[Source material Boundary: Start]

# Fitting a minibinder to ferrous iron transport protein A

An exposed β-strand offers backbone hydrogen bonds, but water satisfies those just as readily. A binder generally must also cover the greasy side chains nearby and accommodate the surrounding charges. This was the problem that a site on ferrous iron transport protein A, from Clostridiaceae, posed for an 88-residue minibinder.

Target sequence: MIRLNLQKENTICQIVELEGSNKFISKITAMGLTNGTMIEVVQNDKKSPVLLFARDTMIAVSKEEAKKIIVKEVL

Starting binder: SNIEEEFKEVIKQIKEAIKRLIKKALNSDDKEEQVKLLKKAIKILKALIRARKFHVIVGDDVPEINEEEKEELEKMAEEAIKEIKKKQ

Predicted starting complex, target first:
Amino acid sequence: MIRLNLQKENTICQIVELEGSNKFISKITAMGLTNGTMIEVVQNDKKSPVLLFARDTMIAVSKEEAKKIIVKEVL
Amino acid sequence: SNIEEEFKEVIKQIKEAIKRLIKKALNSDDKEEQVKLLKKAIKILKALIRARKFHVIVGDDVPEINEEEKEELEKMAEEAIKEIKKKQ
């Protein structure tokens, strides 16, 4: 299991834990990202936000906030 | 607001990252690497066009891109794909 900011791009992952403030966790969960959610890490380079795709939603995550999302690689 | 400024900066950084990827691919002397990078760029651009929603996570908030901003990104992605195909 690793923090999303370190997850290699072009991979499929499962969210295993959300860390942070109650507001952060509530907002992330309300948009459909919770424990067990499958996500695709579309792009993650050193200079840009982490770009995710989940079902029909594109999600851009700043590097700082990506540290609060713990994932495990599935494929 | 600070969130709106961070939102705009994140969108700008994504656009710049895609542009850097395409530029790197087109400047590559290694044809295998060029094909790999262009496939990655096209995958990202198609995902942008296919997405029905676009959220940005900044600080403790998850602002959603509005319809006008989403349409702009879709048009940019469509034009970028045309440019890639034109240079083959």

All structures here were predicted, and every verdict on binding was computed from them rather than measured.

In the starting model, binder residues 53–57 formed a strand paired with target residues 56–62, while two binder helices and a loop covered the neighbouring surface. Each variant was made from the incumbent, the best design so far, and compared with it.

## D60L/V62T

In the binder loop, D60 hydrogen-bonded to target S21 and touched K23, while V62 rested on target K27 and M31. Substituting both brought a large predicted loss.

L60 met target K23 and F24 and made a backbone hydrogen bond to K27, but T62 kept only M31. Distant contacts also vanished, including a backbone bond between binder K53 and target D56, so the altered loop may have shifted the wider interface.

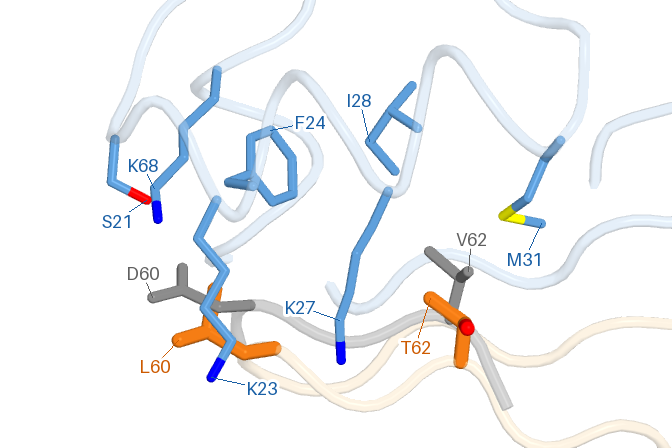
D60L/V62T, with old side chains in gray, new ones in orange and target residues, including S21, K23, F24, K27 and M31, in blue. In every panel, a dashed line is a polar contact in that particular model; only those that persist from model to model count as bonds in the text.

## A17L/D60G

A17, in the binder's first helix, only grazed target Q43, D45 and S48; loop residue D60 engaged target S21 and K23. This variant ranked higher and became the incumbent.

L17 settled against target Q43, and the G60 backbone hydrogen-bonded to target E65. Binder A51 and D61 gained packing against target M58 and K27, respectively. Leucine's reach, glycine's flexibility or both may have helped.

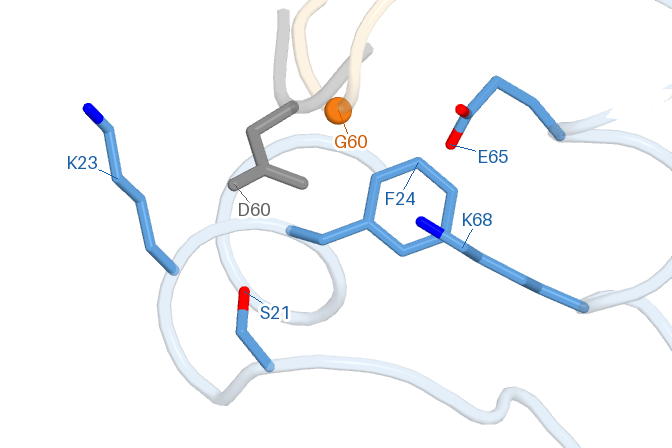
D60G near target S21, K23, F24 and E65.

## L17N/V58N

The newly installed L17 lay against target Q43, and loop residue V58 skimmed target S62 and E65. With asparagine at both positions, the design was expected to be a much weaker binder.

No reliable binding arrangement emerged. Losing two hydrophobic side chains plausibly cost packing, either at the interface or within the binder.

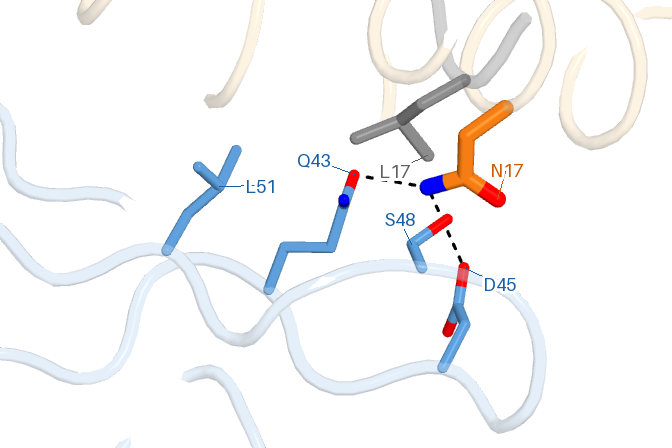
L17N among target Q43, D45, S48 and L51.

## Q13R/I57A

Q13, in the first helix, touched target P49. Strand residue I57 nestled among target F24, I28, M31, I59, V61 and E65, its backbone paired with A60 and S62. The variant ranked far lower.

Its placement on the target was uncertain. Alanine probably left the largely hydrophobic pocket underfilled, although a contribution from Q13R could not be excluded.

[Source material Boundary: End]

**What is expected**
Could you transcribe the entries above word for word, from the line with "D60L/V62T, with old" down to the line with "L17 settled against", keeping both?

**Task answer**
D60L/V62T, with old side chains in gray, new ones in orange and target residues, including S21, K23, F24, K27 and M31, in blue. In every panel, a dashed line is a polar contact in that particular model; only those that persist from model to model count as bonds in the text.

## A17L/D60G

A17, in the binder's first helix, only grazed target Q43, D45 and S48; loop residue D60 engaged target S21 and K23. This variant ranked higher and became the incumbent.

L17 settled against target Q43, and the G60 backbone hydrogen-bonded to target E65. Binder A51 and D61 gained packing against target M58 and K27, respectively. Leucine's reach, glycine's flexibility or both may have helped.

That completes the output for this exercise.